Start of GIVEN DATA
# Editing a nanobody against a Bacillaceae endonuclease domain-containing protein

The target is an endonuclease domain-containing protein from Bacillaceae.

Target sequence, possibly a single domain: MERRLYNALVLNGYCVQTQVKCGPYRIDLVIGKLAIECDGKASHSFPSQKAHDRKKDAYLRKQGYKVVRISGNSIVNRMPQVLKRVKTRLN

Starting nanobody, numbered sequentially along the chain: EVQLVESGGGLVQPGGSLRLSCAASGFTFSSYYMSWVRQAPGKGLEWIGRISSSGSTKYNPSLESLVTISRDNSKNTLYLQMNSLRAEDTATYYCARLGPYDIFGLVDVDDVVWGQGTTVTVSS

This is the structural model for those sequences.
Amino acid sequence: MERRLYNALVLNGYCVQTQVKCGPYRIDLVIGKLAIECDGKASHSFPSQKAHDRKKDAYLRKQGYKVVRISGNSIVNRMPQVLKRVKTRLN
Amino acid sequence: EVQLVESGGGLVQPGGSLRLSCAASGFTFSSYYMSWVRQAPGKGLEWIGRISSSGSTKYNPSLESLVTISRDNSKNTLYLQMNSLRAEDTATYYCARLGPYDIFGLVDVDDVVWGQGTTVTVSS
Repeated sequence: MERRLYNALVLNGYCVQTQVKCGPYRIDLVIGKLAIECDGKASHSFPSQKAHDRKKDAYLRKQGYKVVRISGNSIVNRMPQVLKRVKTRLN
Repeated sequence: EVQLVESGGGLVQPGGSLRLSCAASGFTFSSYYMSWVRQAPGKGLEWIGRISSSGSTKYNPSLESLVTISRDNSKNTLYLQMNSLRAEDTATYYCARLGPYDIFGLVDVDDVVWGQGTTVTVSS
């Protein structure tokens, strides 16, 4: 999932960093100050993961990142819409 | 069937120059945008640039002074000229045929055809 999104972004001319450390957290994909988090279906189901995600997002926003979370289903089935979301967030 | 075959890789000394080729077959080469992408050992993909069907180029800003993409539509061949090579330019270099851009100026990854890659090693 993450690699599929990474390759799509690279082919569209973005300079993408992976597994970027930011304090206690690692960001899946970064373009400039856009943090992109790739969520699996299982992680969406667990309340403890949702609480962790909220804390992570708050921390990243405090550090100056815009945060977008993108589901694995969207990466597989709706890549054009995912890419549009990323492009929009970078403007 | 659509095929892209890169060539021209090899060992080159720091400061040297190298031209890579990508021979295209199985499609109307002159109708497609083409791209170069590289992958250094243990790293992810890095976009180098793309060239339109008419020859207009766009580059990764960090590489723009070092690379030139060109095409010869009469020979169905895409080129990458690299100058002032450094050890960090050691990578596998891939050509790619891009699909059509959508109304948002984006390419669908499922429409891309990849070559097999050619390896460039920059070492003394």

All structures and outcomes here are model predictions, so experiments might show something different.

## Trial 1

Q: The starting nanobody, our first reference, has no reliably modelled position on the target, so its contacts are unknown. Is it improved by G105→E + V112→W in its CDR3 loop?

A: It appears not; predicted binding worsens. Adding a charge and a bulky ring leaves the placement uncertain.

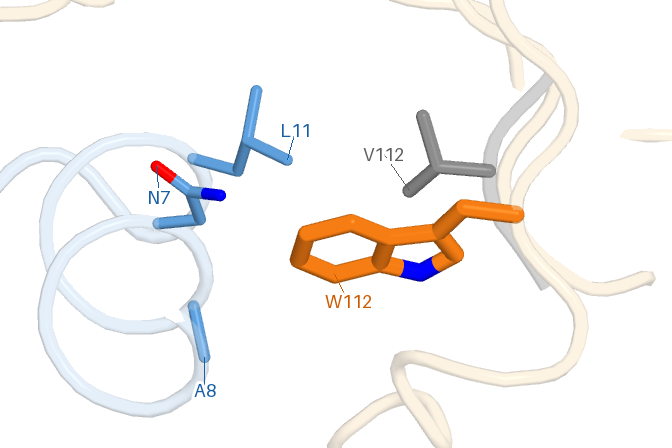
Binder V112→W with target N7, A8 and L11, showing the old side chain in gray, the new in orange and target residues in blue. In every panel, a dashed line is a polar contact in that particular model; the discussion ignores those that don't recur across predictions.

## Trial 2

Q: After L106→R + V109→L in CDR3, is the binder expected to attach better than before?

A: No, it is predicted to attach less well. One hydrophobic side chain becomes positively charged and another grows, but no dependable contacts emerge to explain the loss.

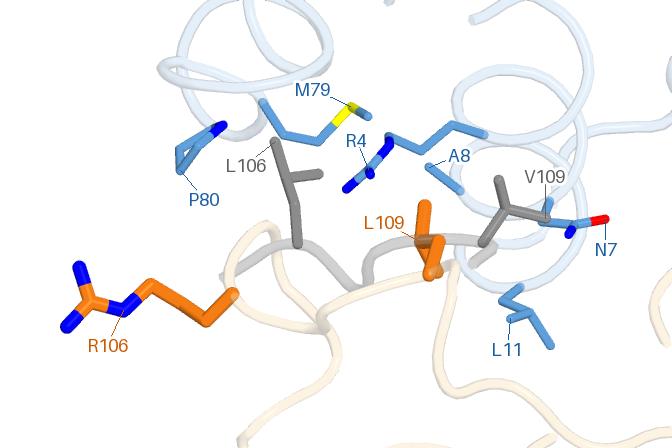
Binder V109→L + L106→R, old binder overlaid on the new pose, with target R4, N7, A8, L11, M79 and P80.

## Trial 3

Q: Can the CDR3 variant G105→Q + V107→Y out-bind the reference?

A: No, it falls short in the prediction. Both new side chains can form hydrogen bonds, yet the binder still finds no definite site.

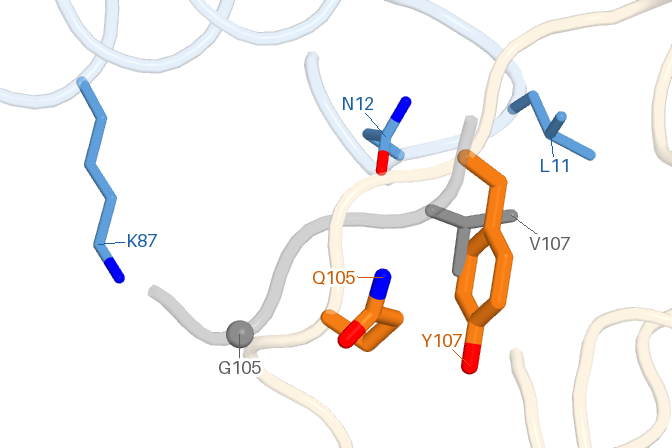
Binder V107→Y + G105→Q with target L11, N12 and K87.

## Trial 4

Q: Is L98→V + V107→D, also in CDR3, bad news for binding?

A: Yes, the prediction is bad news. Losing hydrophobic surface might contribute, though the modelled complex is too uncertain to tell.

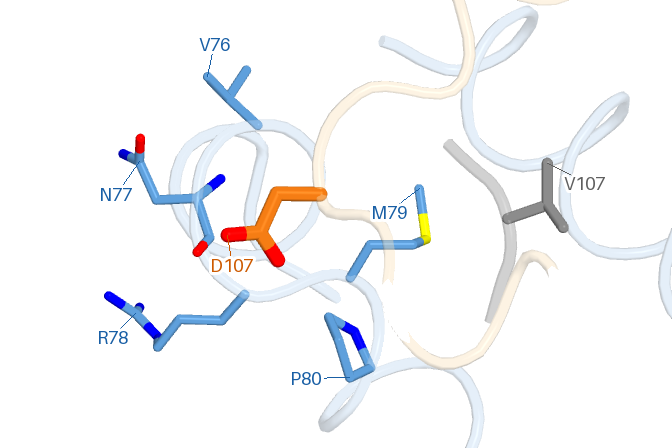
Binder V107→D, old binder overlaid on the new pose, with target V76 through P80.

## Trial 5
End of GIVEN DATA
## GOAL OF THE EXERCISE
In the copy, include every record exactly and no pictures at all.

## TASK SOLUTION
# Editing a nanobody against a Bacillaceae endonuclease domain-containing protein

The target is an endonuclease domain-containing protein from Bacillaceae.

Target sequence, possibly a single domain: MERRLYNALVLNGYCVQTQVKCGPYRIDLVIGKLAIECDGKASHSFPSQKAHDRKKDAYLRKQGYKVVRISGNSIVNRMPQVLKRVKTRLN

Starting nanobody, numbered sequentially along the chain: EVQLVESGGGLVQPGGSLRLSCAASGFTFSSYYMSWVRQAPGKGLEWIGRISSSGSTKYNPSLESLVTISRDNSKNTLYLQMNSLRAEDTATYYCARLGPYDIFGLVDVDDVVWGQGTTVTVSS

This is the structural model for those sequences.
Amino acid sequence: MERRLYNALVLNGYCVQTQVKCGPYRIDLVIGKLAIECDGKASHSFPSQKAHDRKKDAYLRKQGYKVVRISGNSIVNRMPQVLKRVKTRLN
Amino acid sequence: EVQLVESGGGLVQPGGSLRLSCAASGFTFSSYYMSWVRQAPGKGLEWIGRISSSGSTKYNPSLESLVTISRDNSKNTLYLQMNSLRAEDTATYYCARLGPYDIFGLVDVDDVVWGQGTTVTVSS
Repeated sequence: MERRLYNALVLNGYCVQTQVKCGPYRIDLVIGKLAIECDGKASHSFPSQKAHDRKKDAYLRKQGYKVVRISGNSIVNRMPQVLKRVKTRLN
Repeated sequence: EVQLVESGGGLVQPGGSLRLSCAASGFTFSSYYMSWVRQAPGKGLEWIGRISSSGSTKYNPSLESLVTISRDNSKNTLYLQMNSLRAEDTATYYCARLGPYDIFGLVDVDDVVWGQGTTVTVSS
């Protein structure tokens, strides 16, 4: 999932960093100050993961990142819409 | 069937120059945008640039002074000229045929055809 999104972004001319450390957290994909988090279906189901995600997002926003979370289903089935979301967030 | 075959890789000394080729077959080469992408050992993909069907180029800003993409539509061949090579330019270099851009100026990854890659090693 993450690699599929990474390759799509690279082919569209973005300079993408992976597994970027930011304090206690690692960001899946970064373009400039856009943090992109790739969520699996299982992680969406667990309340403890949702609480962790909220804390992570708050921390990243405090550090100056815009945060977008993108589901694995969207990466597989709706890549054009995912890419549009990323492009929009970078403007 | 659509095929892209890169060539021209090899060992080159720091400061040297190298031209890579990508021979295209199985499609109307002159109708497609083409791209170069590289992958250094243990790293992810890095976009180098793309060239339109008419020859207009766009580059990764960090590489723009070092690379030139060109095409010869009469020979169905895409080129990458690299100058002032450094050890960090050691990578596998891939050509790619891009699909059509959508109304948002984006390419669908499922429409891309990849070559097999050619390896460039920059070492003394």

All structures and outcomes here are model predictions, so experiments might show something different.

## Trial 1

Q: The starting nanobody, our first reference, has no reliably modelled position on the target, so its contacts are unknown. Is it improved by G105→E + V112→W in its CDR3 loop?

A: It appears not; predicted binding worsens. Adding a charge and a bulky ring leaves the placement uncertain.

Binder V112→W with target N7, A8 and L11, showing the old side chain in gray, the new in orange and target residues in blue. In every panel, a dashed line is a polar contact in that particular model; the discussion ignores those that don't recur across predictions.

## Trial 2

Q: After L106→R + V109→L in CDR3, is the binder expected to attach better than before?

A: No, it is predicted to attach less well. One hydrophobic side chain becomes positively charged and another grows, but no dependable contacts emerge to explain the loss.

Binder V109→L + L106→R, old binder overlaid on the new pose, with target R4, N7, A8, L11, M79 and P80.

## Trial 3

Q: Can the CDR3 variant G105→Q + V107→Y out-bind the reference?

A: No, it falls short in the prediction. Both new side chains can form hydrogen bonds, yet the binder still finds no definite site.

Binder V107→Y + G105→Q with target L11, N12 and K87.

## Trial 4

Q: Is L98→V + V107→D, also in CDR3, bad news for binding?

A: Yes, the prediction is bad news. Losing hydrophobic surface might contribute, though the modelled complex is too uncertain to tell.

Binder V107→D, old binder overlaid on the new pose, with target V76 through P80.

## Trial 5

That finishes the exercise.